Order and judgment modified, on the law, without costs, by deleting the second decretal paragraph thereof and by amending the third decretal paragraph to limit the damages referred to therein to the actual costs and expenses incurred by plaintiff in its defense of the action commenced by Lucille A. Salerno prior to the assumption of that defense by defendant’s insurer, and, as so modified, affirmed. Mahoney, P. J., Kane and Casey, JJ., concur.
Concurrence in Part
concur in part and dissent in part
The sole basis advanced by the majority for refusing to declare such liability of defendant for failing to provide the promised insurance coverage is that, since no judgment has yet been rendered in the Salerno action, a determination on defendant’s liability to plaintiff in the event that plaintiff were called upon to pay such a judgment would be premature and speculative. In our view, this issue is nonetheless ripe for adjudication. Clearly, a present controversy as to the rights of the parties exists by reason of the commencement of the Salerno suit. The matter at issue is the legal effect of the insurance provision of the lease, which will not arise in or be affected by the outcome of the pending Salerno negligence action.

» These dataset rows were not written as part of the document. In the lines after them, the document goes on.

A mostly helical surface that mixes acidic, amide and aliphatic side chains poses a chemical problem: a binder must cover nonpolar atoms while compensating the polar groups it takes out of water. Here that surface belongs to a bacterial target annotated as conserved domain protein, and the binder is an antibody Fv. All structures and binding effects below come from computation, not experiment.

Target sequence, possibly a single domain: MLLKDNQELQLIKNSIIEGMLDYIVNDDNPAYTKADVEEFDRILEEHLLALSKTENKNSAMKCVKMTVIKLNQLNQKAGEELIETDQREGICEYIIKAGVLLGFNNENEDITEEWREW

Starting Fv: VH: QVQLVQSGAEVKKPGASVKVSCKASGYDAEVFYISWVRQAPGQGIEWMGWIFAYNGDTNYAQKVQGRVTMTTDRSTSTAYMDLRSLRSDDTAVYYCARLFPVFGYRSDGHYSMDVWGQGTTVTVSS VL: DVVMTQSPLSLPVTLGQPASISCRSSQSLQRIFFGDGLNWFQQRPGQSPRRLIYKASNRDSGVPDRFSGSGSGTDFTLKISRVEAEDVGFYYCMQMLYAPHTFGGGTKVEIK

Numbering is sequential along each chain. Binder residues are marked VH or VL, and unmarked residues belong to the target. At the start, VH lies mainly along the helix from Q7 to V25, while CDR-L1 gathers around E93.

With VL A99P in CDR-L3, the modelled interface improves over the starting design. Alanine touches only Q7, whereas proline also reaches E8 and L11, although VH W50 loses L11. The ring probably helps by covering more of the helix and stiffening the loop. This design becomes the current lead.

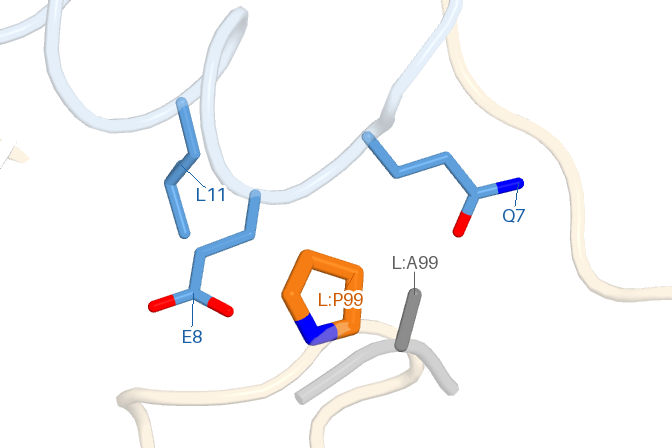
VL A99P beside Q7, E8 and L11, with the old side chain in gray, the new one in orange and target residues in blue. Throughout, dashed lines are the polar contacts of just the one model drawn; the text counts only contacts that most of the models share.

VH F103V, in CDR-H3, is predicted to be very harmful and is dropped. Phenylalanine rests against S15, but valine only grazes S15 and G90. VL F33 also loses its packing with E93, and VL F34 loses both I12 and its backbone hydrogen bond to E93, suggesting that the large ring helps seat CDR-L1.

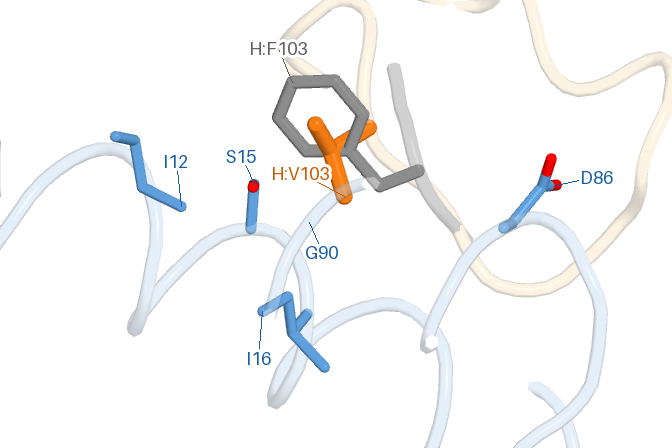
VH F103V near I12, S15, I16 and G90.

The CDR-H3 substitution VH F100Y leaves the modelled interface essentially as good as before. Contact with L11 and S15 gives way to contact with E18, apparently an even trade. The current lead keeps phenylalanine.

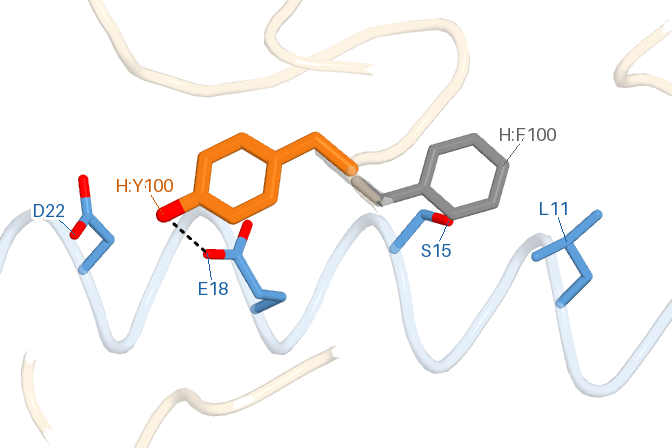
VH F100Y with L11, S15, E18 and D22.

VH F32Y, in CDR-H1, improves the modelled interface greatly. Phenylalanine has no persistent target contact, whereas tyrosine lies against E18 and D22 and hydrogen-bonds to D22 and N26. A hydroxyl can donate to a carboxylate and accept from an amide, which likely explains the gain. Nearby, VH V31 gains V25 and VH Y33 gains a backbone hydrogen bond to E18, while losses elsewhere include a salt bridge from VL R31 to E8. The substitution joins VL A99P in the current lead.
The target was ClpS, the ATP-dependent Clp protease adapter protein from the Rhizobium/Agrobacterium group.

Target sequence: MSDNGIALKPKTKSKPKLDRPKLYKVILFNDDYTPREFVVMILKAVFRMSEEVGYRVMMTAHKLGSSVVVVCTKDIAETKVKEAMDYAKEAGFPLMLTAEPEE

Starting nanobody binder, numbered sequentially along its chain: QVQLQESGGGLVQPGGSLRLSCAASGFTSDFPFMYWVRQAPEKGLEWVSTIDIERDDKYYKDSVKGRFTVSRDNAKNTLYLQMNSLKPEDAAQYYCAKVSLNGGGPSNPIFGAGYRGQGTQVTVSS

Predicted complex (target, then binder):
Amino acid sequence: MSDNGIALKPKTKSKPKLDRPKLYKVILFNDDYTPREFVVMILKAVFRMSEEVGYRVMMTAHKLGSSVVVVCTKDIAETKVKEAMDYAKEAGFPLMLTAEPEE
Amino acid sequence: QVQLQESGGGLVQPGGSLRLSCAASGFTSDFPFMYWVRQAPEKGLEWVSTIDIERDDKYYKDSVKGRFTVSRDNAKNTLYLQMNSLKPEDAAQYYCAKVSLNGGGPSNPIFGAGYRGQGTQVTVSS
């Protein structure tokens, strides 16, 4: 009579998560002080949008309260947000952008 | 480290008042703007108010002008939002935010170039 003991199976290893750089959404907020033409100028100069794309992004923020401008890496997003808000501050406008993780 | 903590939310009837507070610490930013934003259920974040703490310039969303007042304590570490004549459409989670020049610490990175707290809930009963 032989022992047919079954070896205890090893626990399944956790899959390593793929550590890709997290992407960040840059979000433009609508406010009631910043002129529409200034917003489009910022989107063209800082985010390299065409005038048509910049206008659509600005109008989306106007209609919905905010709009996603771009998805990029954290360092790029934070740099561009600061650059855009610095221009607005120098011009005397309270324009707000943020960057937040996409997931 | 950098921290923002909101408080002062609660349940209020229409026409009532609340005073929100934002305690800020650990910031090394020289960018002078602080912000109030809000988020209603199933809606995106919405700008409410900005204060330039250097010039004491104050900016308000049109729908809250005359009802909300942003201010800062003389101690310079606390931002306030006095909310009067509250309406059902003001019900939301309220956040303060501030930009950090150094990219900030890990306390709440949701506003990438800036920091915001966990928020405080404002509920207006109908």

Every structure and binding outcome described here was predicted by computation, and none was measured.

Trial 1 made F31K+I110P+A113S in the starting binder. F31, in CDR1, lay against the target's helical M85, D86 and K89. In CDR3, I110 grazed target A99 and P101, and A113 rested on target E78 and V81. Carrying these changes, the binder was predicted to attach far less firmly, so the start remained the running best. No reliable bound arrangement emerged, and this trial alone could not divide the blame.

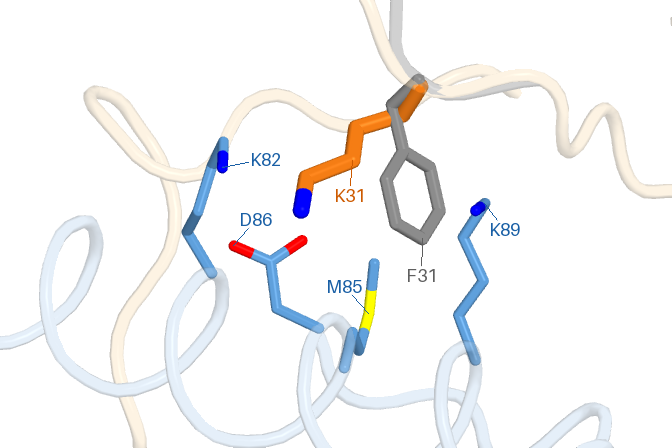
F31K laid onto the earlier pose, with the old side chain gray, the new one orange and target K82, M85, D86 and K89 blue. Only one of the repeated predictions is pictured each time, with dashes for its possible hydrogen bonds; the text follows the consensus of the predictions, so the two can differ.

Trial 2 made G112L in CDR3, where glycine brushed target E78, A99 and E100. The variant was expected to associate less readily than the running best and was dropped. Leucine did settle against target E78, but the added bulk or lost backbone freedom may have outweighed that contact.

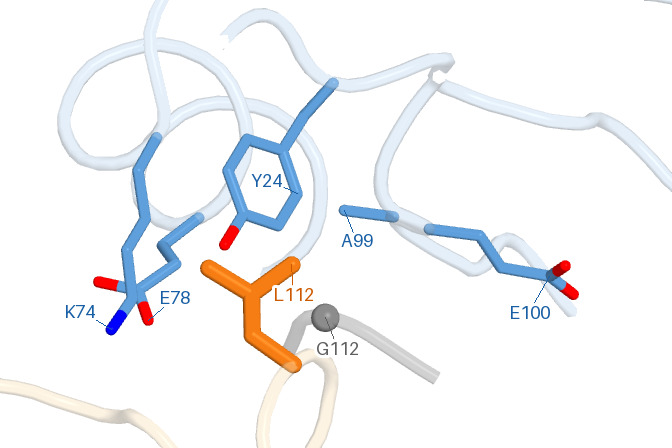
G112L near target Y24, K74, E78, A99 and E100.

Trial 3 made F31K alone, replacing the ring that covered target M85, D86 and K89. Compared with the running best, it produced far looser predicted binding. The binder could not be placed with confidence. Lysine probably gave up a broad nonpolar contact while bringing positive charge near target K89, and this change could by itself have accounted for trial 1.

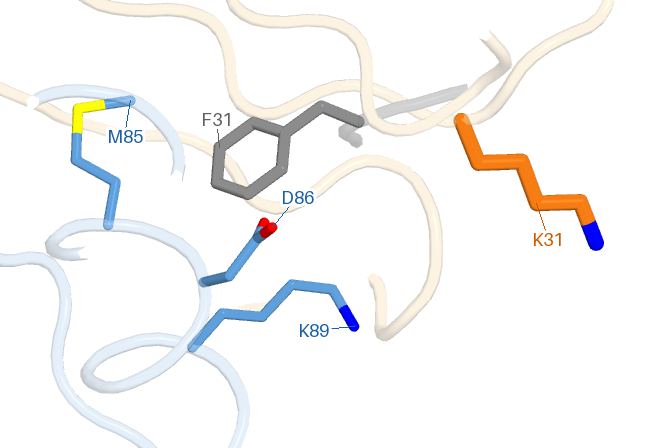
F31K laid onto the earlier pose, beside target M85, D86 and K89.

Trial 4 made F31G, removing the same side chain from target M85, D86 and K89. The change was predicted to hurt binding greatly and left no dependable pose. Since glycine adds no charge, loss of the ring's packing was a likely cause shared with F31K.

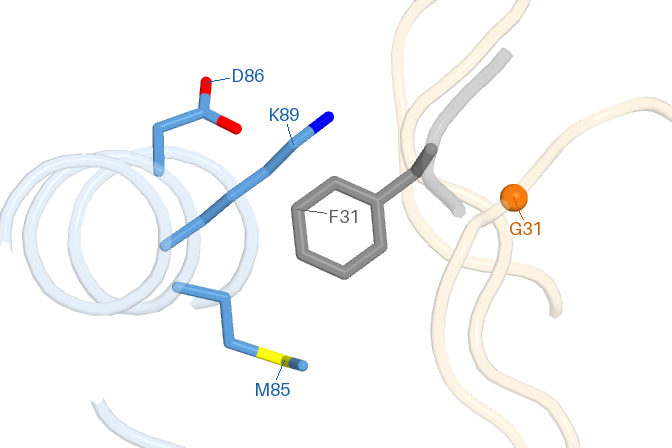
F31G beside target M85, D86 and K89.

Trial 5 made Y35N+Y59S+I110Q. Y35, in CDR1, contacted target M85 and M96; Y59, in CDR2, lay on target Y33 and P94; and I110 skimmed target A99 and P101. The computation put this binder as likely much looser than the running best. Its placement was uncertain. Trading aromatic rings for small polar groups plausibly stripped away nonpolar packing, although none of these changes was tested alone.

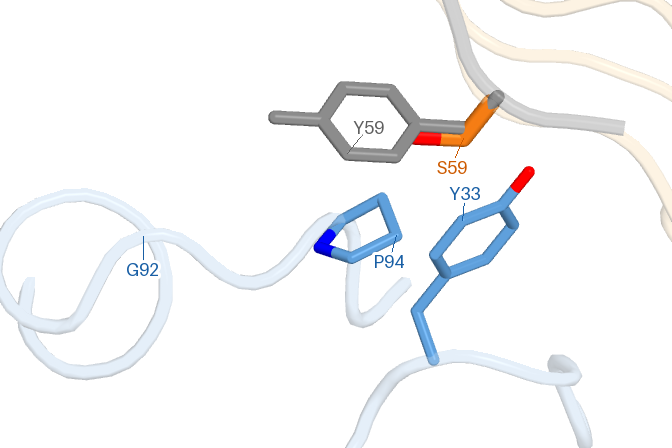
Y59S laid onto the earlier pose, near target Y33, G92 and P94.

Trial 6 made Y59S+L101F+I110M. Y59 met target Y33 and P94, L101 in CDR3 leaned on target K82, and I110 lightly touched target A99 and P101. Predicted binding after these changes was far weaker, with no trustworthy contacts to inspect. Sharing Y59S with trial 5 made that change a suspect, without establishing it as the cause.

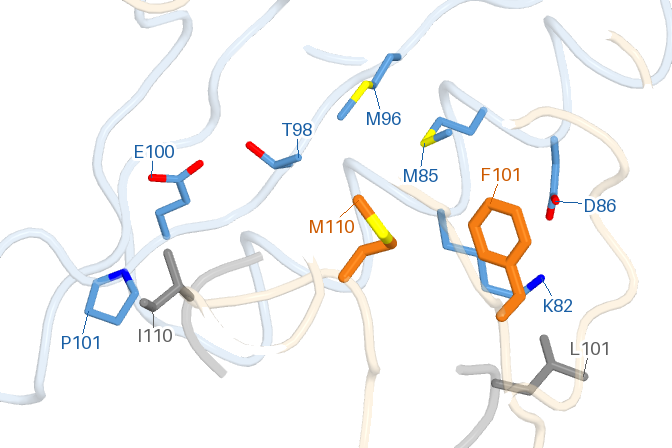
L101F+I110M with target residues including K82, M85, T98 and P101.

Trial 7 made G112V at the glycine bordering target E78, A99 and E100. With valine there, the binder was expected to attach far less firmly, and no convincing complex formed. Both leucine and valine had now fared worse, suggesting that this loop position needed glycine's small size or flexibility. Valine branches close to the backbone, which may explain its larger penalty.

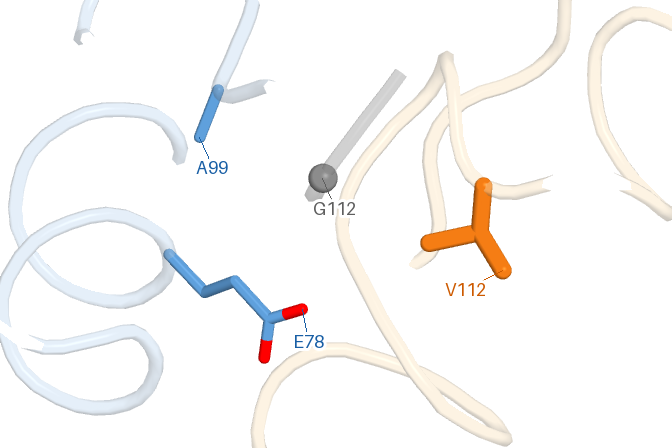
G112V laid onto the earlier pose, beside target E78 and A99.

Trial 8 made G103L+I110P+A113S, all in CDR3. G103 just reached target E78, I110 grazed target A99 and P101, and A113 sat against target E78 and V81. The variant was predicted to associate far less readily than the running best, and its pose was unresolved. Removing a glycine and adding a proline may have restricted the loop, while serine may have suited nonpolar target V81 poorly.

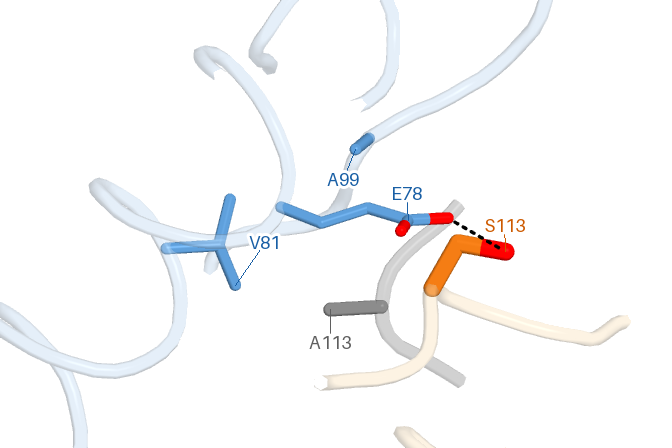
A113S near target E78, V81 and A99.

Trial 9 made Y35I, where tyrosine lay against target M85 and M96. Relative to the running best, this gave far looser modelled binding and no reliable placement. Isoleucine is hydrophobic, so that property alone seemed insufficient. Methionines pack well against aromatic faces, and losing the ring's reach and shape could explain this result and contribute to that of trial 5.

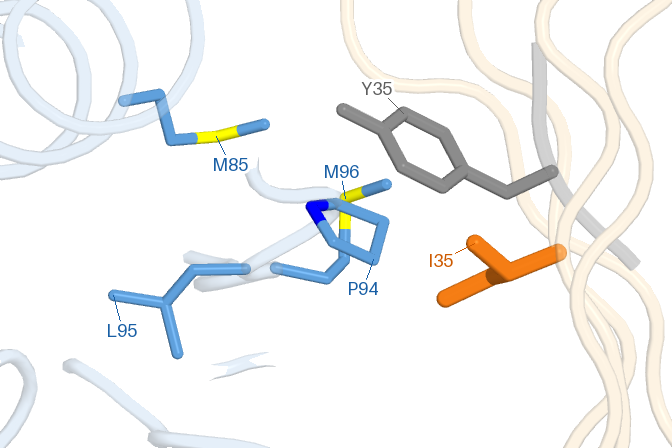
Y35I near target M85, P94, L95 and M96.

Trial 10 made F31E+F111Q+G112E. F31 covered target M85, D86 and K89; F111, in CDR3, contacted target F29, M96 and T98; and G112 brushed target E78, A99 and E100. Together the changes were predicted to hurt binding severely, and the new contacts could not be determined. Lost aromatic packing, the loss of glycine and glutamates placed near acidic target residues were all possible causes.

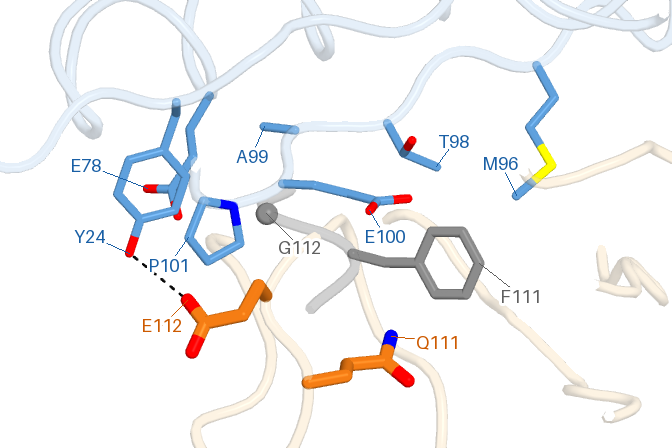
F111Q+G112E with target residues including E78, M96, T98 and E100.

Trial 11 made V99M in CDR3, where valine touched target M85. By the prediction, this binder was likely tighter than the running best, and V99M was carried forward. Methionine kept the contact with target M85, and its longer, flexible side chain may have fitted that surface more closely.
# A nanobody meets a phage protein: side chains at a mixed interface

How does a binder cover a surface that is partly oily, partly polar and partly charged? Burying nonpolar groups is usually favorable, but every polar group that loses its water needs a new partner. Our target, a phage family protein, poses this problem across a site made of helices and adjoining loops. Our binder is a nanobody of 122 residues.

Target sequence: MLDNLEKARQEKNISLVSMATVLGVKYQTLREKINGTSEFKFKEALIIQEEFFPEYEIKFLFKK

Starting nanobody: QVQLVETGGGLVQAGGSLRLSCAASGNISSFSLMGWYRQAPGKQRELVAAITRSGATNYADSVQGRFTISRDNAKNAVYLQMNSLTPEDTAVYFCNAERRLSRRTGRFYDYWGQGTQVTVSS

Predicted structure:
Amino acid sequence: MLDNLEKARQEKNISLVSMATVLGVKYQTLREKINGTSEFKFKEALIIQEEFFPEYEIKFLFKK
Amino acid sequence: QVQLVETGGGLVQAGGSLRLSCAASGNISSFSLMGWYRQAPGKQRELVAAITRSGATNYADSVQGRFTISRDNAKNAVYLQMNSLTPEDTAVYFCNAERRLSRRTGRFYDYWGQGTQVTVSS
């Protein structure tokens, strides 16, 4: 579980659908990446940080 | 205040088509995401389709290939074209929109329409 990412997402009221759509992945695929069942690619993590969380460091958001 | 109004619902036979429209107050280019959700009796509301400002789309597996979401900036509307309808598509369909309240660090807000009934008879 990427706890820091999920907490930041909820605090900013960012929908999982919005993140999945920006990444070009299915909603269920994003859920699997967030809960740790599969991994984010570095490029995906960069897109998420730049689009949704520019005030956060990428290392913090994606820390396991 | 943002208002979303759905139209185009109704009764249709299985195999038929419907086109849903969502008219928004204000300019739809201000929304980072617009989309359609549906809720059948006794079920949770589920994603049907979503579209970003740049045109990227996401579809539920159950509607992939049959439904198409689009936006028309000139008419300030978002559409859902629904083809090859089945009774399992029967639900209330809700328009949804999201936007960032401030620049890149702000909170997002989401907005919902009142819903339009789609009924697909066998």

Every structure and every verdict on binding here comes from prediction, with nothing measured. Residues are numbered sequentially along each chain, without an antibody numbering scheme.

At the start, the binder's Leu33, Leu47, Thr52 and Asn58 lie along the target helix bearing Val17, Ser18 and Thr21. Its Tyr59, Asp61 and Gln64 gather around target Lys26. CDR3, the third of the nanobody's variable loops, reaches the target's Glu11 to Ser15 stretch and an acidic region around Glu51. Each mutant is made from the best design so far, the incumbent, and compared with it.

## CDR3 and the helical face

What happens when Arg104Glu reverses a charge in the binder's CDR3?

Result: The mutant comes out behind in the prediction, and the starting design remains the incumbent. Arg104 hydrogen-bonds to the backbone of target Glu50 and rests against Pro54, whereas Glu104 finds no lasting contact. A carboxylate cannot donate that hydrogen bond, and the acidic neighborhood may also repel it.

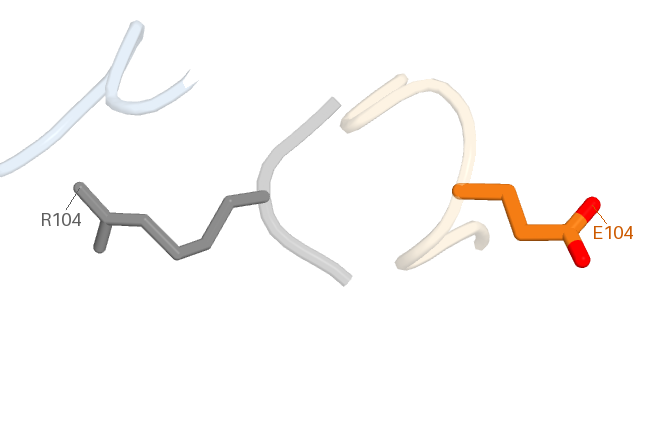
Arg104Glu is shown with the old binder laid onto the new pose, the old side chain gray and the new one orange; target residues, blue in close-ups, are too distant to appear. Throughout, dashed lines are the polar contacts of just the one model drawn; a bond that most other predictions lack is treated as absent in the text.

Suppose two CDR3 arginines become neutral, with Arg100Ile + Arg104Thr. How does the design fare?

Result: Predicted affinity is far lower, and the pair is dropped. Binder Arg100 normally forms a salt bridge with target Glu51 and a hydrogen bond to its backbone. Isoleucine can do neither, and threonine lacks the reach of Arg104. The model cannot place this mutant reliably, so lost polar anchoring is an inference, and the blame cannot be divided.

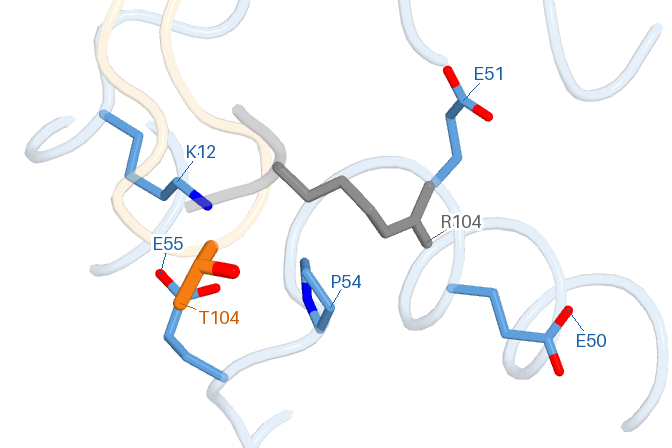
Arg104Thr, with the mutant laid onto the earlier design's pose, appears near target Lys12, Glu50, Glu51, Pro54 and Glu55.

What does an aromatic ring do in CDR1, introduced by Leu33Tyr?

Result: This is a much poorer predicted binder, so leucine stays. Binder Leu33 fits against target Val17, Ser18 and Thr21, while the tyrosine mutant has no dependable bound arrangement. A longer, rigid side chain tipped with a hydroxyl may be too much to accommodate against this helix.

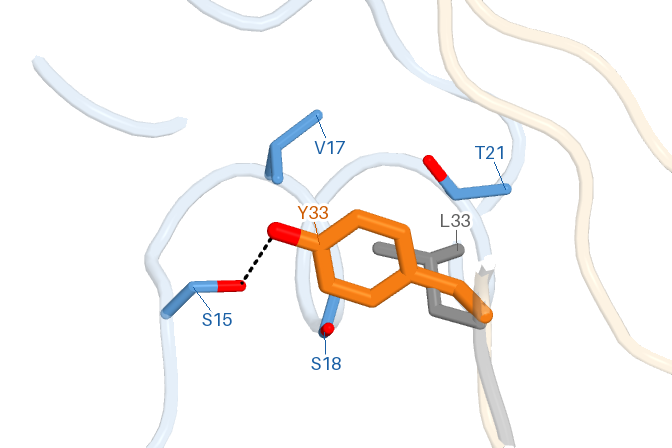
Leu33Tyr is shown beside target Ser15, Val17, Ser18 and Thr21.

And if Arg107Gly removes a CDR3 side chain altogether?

When this is so, the mere fact that the promisor may ultimately be exonerated in the underlying negligence action, thereby mooting the question of liability over, is insufficient to bar declaratory relief (see, Hollander v Nationwide Mut. Ins. Co., 60 AD2d 380, 383, lv denied 44 NY2d 646; see also, MVAIC v National Grange Mut. Ins. Co., 19 NY2d 115, 117; State Farm Fire & Cas. Co. v LiMauro, 103 AD2d 514, 517-518, affd 65 NY2d 369; cf., Cutro v Sheehan Agency, 96 AD2d 669). This distinguishes the instant case from those in which declaratory relief as to an insurer’s duty to indemnify an insured was denied, because indemnification was contingent upon and had to await resolution of the nature of the insured’s liability in the underlying negligence action by the third party (see, Public Serv. Mut. Ins. Co. v Goldfarb, 53 NY2d 392, 401-402; Prashker v United States Guar. Co., 1 NY2d 584, 590-592).
Therefore, we would further modify the judgment by further amending the third decretal paragraph to declare that defendant is liable to plaintiff for any and all payments by plaintiff in discharge of liability in the action commenced by Lucille A. Salerno, not exceeding $300,000.